Before I knew it, Joey Elwood had taken the stage to introduce me. The buzzy room stopped for a moment, a few lazy hands smacked together when he announced my name, and then it was my stage.

All I could do was take a deep breath, close my eyes, and play my heart out. I couldn't be anybody other than who I was, so I had nothing to lose.

Thirty minutes later, I looked up and it was all over. I don't remember much about the applause in the room, just that I automatically did what I always do when I leave the stage.

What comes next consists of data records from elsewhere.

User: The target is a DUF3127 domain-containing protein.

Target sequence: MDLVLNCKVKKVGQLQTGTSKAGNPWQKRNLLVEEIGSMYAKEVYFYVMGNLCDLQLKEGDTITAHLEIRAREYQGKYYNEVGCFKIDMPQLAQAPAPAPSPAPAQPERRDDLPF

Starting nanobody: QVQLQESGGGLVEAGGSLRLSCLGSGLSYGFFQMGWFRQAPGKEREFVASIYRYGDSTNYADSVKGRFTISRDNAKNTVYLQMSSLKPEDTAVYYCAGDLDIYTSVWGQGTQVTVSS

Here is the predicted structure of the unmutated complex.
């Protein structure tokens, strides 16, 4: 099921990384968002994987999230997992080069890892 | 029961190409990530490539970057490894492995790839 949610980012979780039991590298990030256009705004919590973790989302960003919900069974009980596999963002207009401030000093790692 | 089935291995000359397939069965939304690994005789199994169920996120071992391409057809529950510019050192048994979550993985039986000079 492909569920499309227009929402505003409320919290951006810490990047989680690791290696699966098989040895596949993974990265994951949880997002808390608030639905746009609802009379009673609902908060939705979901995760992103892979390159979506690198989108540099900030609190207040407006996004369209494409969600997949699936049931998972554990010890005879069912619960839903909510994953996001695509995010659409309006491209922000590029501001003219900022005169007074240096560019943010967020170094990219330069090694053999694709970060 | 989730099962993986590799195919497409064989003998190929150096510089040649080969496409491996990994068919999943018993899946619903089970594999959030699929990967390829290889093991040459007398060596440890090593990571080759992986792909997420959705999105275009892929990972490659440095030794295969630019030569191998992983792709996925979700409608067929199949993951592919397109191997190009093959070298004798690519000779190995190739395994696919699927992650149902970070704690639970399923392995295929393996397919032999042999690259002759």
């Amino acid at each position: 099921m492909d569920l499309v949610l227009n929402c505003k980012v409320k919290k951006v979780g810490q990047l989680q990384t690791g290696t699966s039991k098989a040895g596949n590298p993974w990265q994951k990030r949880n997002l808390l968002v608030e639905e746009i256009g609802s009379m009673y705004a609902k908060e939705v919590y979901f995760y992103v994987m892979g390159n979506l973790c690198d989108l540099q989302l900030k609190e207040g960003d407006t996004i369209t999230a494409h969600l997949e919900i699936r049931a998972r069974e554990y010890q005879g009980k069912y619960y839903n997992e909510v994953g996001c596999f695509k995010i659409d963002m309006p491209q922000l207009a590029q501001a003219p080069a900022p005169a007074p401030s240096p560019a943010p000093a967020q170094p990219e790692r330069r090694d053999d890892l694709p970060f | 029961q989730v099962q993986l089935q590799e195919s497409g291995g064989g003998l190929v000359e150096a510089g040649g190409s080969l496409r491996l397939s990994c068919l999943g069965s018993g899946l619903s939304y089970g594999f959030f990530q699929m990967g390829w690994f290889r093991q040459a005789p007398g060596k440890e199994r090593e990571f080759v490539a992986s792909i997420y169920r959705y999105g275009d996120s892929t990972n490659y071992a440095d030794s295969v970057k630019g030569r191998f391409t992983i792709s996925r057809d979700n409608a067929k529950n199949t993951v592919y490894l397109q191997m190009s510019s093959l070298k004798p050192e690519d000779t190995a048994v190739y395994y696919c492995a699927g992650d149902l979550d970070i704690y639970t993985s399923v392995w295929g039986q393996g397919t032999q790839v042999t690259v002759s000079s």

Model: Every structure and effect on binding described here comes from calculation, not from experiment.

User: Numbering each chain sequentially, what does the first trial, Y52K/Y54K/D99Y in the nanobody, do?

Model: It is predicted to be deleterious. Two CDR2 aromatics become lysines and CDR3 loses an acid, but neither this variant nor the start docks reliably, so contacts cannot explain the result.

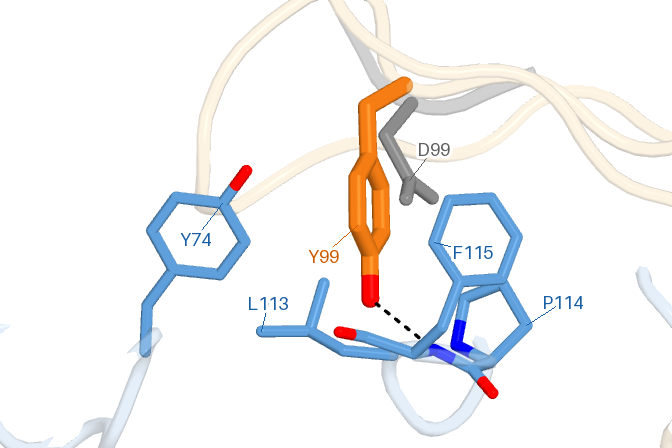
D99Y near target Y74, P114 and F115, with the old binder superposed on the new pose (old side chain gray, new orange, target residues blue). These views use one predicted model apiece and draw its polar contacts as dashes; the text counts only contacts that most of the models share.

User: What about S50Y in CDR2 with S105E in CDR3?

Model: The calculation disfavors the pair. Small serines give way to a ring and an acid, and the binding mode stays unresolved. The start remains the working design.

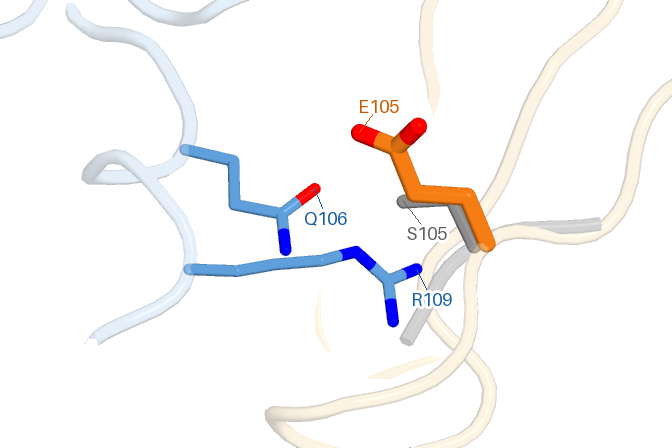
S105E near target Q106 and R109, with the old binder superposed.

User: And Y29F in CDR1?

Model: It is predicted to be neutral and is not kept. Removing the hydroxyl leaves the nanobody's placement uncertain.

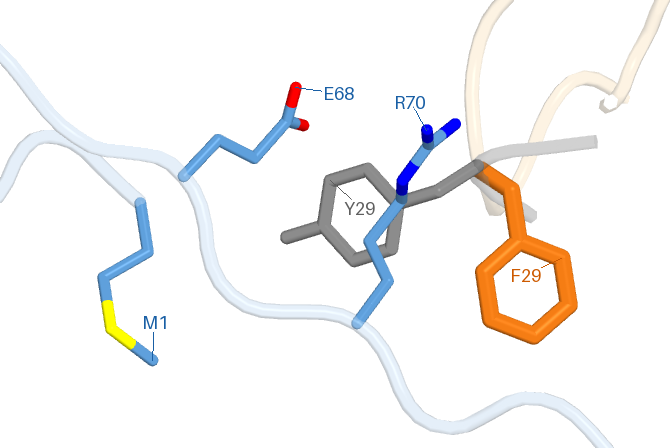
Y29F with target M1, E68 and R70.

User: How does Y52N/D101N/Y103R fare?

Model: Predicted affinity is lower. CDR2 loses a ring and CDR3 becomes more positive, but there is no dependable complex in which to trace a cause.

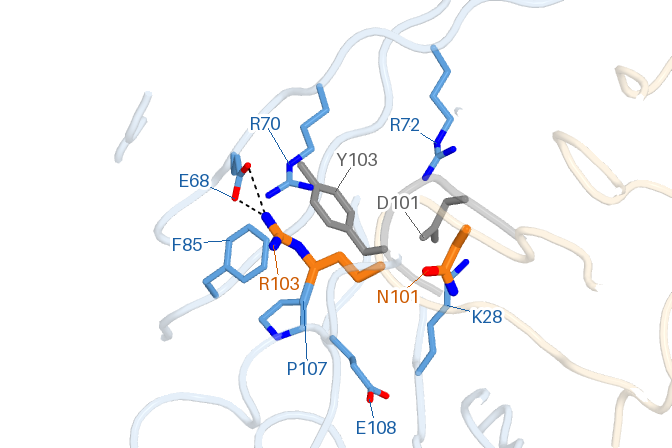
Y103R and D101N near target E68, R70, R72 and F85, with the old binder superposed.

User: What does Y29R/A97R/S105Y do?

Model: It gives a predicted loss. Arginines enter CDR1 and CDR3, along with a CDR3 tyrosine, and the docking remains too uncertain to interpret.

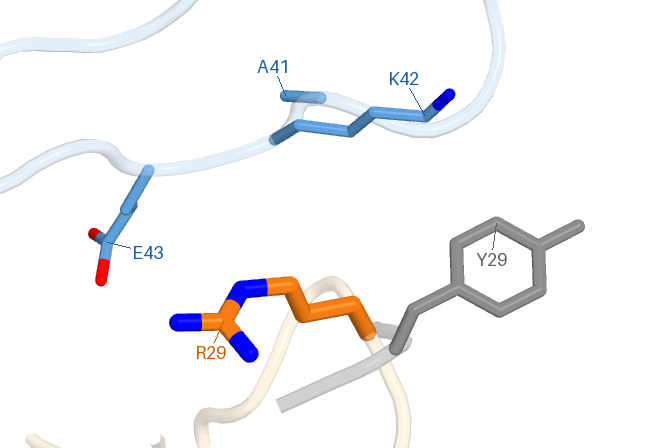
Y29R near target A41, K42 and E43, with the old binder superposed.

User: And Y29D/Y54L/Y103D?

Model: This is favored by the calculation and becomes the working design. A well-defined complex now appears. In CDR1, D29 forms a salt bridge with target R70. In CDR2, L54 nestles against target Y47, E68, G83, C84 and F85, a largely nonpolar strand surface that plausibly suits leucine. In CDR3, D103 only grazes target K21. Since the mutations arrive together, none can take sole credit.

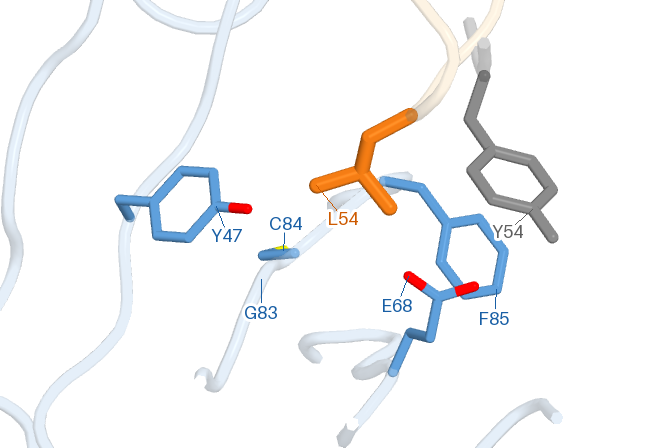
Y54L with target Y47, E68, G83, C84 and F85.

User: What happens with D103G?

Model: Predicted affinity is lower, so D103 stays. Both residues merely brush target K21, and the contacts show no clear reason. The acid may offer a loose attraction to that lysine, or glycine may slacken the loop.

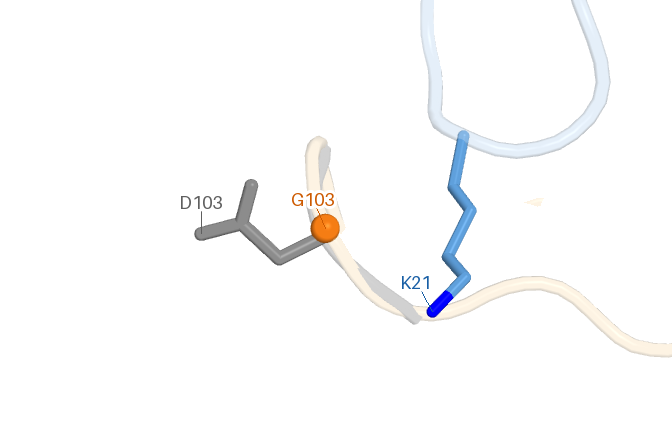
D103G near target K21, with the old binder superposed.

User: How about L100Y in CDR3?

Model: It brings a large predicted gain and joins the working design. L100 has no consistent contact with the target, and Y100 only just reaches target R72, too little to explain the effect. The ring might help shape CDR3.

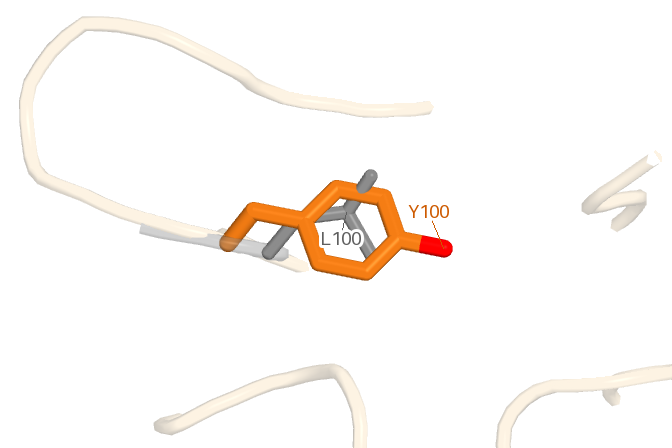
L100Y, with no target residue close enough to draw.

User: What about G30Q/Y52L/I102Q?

I reached to pull the cable from the end of my guitar, gave a little thank-you wave, and turned to get off stage without further embarrassment.

As I walked off, one of the girls who squished up into the barrier in front of the stage asked, “What's your name?”

“Jennifer,” I said off mic. “Hi!” I didn't know what else to do except smile and try to leave.

“No,” the girl returned, “What's your
name
on your
record?

“Oh, uh—” it felt strange introducing myself to someone with my full name, but she wanted it all, “Jennifer . . . Knapp.” Weird.

“Cool,” she said, “I'll be looking out for you!” I heard her say, as I walked off.

AFTER GMA WEEK
had ended, I returned back to Pittsburg for the last few weeks of the spring semester. I fought the remaining adrenaline and flattering buzz that still lingered, and tried to focus on the coming final exams when I got the call from Joey. Amazingly, Gotee wanted me on board and were offering me a five-record contract.

I was twenty-two, a new Christian with barely a dozen songs to my name, and I said yes.

I was still a semester or two away from completing my psychology degree, but it was going to have to wait. I finished my classes that spring in what would be my last term at Pittsburg State. I committed myself to being a full-time, signed, Christian recording artist.